Give the number of lines below that hold "close", and only that.

==== RECORDS SHOWN

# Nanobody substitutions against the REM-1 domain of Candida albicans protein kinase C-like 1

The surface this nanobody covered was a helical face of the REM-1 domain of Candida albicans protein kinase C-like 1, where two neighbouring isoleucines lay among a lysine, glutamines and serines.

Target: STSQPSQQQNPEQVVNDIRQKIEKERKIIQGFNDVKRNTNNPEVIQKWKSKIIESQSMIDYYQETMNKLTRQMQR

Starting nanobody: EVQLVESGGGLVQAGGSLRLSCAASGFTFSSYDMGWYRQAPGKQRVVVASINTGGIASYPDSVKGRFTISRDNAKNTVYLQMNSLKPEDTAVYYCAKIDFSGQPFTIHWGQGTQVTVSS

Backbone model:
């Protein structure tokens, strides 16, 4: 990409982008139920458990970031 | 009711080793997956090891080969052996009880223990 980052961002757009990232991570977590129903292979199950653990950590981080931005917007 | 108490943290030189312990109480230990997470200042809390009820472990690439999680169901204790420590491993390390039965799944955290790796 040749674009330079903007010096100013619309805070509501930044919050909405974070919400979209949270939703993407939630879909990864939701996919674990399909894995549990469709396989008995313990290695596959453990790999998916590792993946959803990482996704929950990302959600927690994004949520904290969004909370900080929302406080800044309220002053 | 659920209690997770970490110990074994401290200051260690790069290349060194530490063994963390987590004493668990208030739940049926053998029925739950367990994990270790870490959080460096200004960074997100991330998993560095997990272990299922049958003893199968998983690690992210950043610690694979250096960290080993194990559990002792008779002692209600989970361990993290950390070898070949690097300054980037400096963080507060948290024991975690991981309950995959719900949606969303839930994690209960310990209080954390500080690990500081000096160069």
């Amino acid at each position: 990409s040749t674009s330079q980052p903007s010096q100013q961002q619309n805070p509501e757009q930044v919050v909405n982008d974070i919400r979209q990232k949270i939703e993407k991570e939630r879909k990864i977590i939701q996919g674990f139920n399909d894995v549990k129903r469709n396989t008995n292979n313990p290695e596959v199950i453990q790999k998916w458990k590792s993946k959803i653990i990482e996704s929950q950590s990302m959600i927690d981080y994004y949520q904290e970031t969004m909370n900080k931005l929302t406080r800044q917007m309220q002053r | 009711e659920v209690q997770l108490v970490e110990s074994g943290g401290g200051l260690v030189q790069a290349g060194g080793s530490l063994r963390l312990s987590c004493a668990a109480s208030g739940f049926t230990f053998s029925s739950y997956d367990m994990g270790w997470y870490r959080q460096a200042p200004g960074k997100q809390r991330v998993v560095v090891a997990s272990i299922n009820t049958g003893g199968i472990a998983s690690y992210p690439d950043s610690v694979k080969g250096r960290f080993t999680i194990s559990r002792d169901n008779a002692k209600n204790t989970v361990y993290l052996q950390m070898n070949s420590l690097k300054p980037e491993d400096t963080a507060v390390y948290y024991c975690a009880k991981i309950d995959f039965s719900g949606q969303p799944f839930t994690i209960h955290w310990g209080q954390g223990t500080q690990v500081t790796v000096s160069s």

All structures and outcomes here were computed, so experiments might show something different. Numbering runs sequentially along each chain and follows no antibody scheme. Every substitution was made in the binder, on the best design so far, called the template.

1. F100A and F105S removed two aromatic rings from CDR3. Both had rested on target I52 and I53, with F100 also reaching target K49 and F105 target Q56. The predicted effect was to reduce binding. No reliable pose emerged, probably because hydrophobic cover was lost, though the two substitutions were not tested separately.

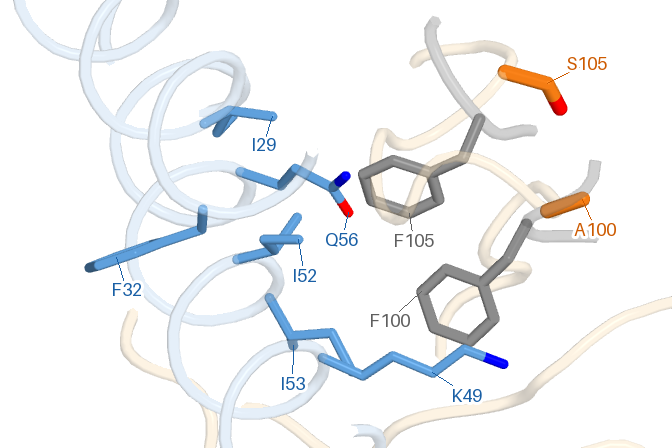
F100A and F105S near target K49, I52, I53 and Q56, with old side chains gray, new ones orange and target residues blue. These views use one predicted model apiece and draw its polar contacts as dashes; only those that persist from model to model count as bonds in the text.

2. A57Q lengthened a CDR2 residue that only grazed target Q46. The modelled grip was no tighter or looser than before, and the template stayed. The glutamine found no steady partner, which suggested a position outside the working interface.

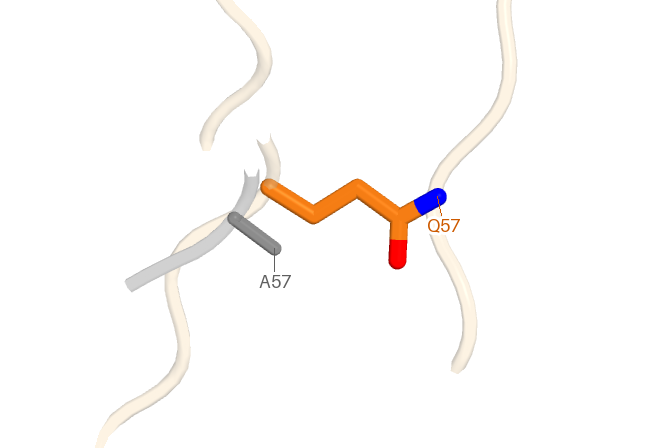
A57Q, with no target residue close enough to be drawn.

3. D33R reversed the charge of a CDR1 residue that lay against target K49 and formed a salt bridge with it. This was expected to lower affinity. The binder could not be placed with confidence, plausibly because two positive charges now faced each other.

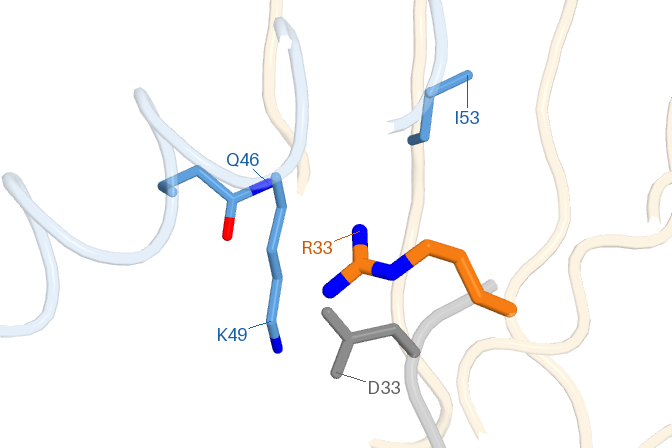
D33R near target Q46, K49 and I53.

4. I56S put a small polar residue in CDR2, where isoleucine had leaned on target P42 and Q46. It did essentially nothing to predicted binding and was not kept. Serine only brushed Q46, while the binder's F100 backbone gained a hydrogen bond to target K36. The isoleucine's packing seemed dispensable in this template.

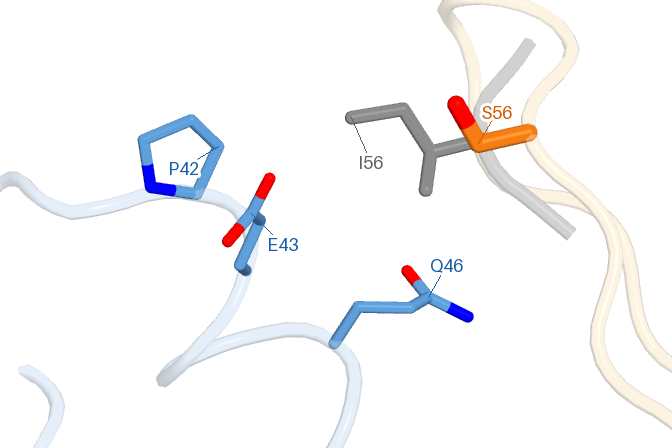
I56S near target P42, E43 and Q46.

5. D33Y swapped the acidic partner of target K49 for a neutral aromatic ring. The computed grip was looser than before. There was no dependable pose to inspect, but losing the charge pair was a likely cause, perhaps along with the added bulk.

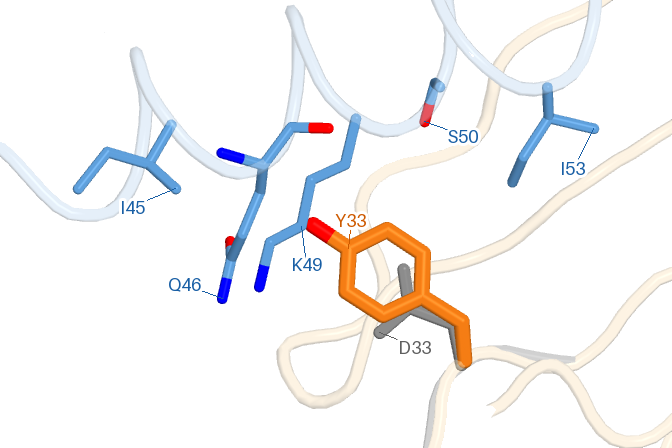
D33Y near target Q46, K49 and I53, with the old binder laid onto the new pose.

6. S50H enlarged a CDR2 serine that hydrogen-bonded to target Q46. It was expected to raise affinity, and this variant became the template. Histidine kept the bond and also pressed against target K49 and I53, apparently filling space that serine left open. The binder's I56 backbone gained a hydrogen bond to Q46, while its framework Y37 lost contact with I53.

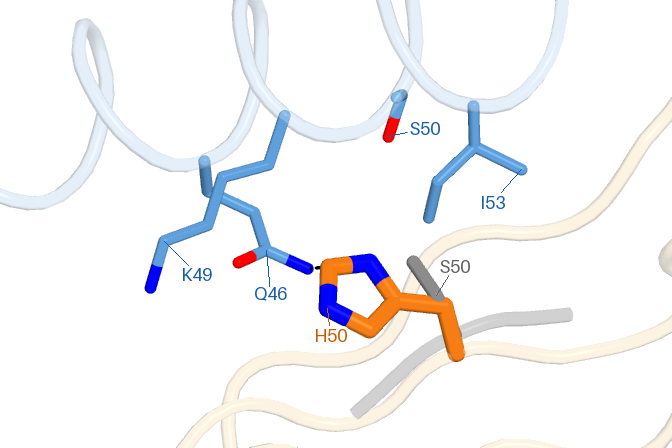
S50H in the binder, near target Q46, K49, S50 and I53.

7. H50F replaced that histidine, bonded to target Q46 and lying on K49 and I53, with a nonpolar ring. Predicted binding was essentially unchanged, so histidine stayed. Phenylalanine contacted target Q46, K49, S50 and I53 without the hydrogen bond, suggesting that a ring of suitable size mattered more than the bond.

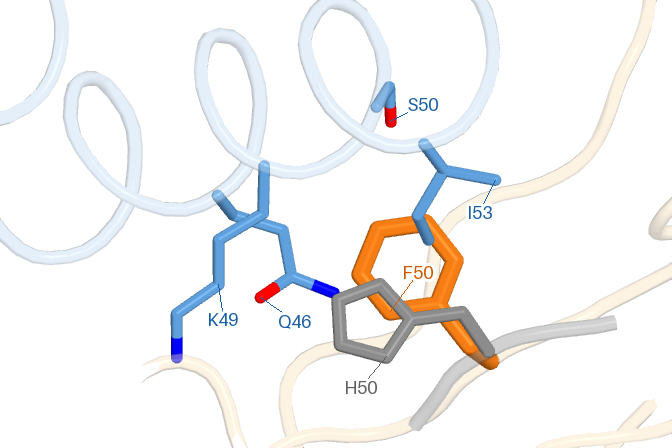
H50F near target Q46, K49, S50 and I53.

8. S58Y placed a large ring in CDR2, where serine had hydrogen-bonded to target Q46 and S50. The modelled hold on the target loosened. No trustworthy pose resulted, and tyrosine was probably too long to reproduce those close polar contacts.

========

COMPLETED EXERCISE:
2